# THE TASK
Would you show every line from the records that holds "first"?

# RECORDS FOR THE EXERCISE
···
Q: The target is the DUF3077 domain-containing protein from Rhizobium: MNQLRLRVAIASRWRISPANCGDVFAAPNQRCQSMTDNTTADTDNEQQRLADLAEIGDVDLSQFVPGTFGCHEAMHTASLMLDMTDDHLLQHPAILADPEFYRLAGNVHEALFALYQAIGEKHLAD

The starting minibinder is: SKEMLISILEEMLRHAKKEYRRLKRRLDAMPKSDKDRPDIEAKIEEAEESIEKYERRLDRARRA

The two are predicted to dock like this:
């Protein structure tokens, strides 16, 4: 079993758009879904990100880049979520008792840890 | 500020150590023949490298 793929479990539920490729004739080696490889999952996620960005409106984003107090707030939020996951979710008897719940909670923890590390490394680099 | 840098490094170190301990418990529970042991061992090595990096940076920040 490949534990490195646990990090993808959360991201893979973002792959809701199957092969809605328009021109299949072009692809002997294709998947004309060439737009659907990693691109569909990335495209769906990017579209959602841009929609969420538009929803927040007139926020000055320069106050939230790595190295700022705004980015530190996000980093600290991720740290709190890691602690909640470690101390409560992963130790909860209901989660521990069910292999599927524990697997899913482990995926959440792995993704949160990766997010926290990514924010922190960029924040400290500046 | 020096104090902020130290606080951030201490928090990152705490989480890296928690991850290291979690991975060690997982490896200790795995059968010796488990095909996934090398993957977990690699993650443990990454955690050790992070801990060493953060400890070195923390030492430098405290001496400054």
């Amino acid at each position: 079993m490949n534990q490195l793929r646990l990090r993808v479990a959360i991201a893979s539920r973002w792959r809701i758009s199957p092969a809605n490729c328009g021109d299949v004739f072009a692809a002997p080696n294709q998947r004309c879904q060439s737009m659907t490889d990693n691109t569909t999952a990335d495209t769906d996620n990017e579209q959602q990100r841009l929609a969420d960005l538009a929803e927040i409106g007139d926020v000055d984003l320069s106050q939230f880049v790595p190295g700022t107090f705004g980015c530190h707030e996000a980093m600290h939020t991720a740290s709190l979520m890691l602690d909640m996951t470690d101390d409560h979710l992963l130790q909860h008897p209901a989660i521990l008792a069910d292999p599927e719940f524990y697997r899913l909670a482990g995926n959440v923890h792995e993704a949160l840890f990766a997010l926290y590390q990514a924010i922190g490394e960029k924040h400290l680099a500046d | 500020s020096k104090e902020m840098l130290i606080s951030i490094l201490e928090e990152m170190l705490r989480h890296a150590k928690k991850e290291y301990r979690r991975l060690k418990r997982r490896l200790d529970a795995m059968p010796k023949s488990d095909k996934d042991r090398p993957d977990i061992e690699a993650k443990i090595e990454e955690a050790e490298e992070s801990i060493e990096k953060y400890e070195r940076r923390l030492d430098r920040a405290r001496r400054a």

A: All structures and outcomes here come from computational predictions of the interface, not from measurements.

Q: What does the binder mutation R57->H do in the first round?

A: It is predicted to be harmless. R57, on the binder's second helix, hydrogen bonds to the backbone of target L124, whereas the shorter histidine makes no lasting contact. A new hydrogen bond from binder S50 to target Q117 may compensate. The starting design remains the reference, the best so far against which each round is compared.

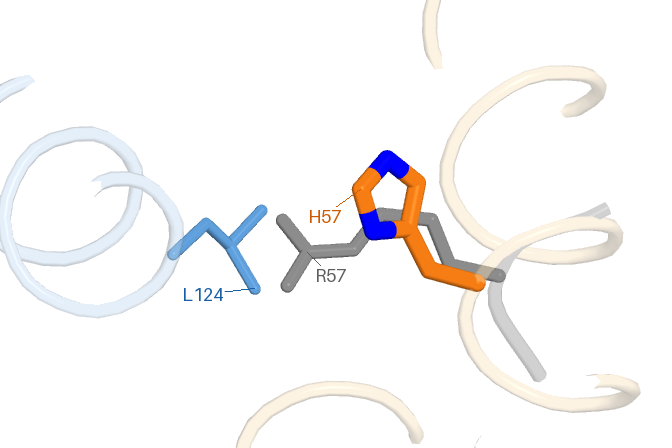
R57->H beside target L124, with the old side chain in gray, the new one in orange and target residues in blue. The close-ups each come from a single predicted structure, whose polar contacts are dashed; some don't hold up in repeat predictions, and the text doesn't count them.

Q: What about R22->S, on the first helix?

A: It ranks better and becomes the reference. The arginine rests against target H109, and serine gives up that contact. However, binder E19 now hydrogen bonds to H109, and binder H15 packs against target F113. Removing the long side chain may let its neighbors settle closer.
···
# EXERCISE ANSWER
Q: What does the binder mutation R57->H do in the first round?
Q: What about R22->S, on the first helix?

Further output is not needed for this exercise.